Enlisting Early Education in the Drive for Fiscal Responsibility

November 18, 2010

Now that the elections are behind us, we’re beginning to hear less spin and more in the way of concrete ideas from those whose jobs it is to put the country on sounder footing. At the federal level, Erskine Bowles and Alan Simpson, co-chairs of President Obama’s National Commission on Fiscal Responsibility and Reform, have released a Power Point outlining their proposals.  It’s a worthy document and not just because it addresses tough issues like health care, social security, and the tax code. It also lays down guiding principles that call for investing to promote economic growth and keep America competitive. What’s more, it points specifically to education as one of those areas (Principle 6).

It’s heartening to see the commission chairs promote investing in education as critical to achieving long-term fiscal responsibility. Bowles and Simpson clearly recognize that without investing in a better-educated workforce, we are not likely to achieve the commission’s over-arching goal of cutting our national debt to 60 percent of GDP by 2024 and below 40 percent by 2037. The wave of new governors who ran on platforms primarily dedicated to cutting costs would do well to heed this message. The road to future prosperity does not lie on the cost side of the ledger alone.

There’s no telling what policies might emanate from the commission’s effort. Its significance lies not so much in this or that recommendation, but in the fact that taken together, they represent a larger reform agenda that marks a shift away from waste to evidence-based investment.

Speaking of waste, one area Bowles and Simpson identify for achieving savings is farm subsidies. This is fertile ground for freeing up money some of which might better be spent for more productive purposes than producing commodity crops. The maze of subsidies going to farmers, who represent between 1 and 2 percent of the population, now tops $20 billion annually. In the world of early childhood education, that’s real money. If only 10 percent of that were dedicated to a federal early learning challenge fund that awarded competitive grants to the states for the purpose of developing more and better early childhood education, that would be progress. And, it just might turn the heads of some of those governors intent on cutting their way to fiscal prosperity.

Steve Barnett

Co-Director, NIEER


When it Comes to Pre-K, New Mexico Has What it Takes

November 12, 2010

The New Mexico PreK initiative expanded quickly when it began in 2005.  Five years later it was serving upwards of 5,000 children. Unlike other state programs with speedy ramp-up times, this one has undergone rigorous examination throughout its early growth period and stood up well.
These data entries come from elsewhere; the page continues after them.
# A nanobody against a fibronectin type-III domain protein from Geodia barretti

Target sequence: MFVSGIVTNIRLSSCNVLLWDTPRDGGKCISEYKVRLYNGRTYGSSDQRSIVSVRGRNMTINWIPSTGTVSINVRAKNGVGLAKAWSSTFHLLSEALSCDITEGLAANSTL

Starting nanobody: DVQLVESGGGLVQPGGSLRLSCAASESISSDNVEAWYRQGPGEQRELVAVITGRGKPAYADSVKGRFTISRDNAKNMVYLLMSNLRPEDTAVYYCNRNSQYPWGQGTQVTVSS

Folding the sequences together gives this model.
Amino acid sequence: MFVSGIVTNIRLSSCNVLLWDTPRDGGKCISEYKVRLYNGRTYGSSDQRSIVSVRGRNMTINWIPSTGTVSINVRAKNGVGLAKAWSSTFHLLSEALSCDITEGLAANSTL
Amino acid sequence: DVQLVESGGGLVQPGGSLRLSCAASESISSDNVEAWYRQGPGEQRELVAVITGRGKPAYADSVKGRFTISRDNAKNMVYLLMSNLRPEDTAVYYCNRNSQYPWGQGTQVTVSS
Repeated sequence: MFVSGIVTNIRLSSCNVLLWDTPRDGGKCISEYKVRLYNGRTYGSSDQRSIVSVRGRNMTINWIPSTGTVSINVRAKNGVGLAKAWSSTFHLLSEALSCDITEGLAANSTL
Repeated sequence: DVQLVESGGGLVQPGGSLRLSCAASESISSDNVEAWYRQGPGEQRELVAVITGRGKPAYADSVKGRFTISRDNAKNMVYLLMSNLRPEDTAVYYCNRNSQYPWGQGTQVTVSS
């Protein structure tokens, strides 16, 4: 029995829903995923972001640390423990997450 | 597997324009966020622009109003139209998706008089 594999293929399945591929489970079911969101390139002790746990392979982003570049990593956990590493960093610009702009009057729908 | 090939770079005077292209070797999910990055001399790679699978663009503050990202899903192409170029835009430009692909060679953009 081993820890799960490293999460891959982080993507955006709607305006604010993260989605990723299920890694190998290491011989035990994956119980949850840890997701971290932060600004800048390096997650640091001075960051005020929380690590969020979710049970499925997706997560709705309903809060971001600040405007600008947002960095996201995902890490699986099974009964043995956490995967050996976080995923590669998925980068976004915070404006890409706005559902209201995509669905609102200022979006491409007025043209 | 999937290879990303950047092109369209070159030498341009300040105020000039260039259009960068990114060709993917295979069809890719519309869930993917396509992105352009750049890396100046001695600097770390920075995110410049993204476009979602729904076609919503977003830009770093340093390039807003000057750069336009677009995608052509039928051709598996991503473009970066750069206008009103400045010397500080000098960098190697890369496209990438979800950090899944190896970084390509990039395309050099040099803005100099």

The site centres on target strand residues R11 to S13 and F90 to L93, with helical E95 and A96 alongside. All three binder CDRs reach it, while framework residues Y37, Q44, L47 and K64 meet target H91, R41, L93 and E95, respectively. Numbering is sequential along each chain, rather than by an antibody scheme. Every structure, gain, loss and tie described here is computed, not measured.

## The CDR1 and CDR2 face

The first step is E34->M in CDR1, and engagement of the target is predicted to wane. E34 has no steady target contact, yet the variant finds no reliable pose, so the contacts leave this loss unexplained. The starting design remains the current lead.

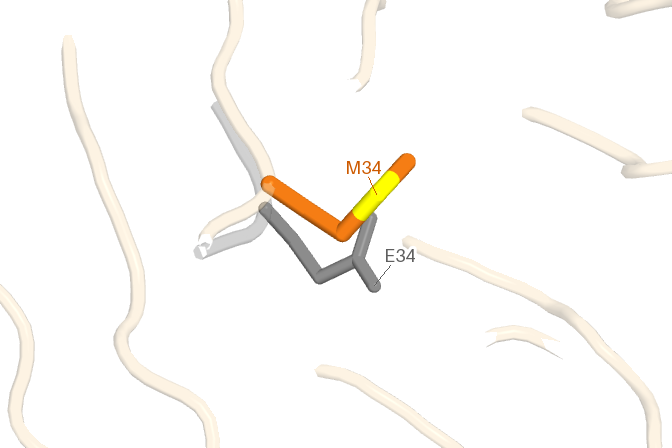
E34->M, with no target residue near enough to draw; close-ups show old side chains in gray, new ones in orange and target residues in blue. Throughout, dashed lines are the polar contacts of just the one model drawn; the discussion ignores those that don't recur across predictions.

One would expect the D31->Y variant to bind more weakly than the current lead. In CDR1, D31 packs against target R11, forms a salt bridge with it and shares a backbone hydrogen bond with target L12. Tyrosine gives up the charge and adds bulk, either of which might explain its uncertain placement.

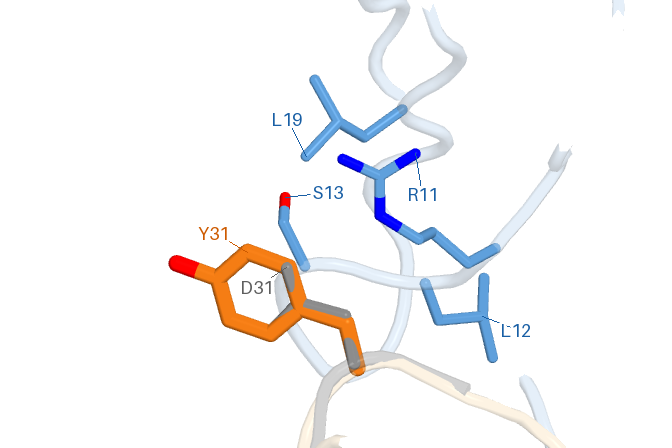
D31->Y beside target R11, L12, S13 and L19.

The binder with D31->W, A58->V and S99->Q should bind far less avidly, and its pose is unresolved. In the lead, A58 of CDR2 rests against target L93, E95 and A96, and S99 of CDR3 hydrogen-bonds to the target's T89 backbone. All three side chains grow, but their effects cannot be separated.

A multi-year evaluation study, funded by the State of New Mexico, began the same year as the PreK program itself.

This month, my research colleagues and I issued the latest in our series of reports focusing on the impacts of New Mexico PreK on children’s vocabulary, math, and literacy skills at the beginning of kindergarten. Our data (for the 2008-2009 school year) were gathered from a sample of 1,359 children from Public Education Department (PED) and Children, Youth and Families Department (CYFD) PreK sites statewide.  Kids attending the program scored significantly higher on assessments of vocabulary, early math, and literacy in comparison to children who did not attend.

These results show that children gained important skills in areas such as addition and subtraction, telling time, knowledge of letters, and familiarity with words and book concepts. The vocabulary test is predictive of reading success and general cognitive abilities. Our conclusion: Kids who attend New Mexico PreK are better prepared to enter kindergarten than those who do not.

These positive findings merit particular attention in the context of New Mexico’s current budget shortfall.  First, the state has discontinued funding our PreK evaluation.  More importantly in the day-to-day lives of New Mexicans, the state PreK appropriation has decreased for the current school year.  This represents the first decline in state funding since New Mexico PreK began five years ago.  And, as a result, PreK enrollment declined this fall by more than 10 percent.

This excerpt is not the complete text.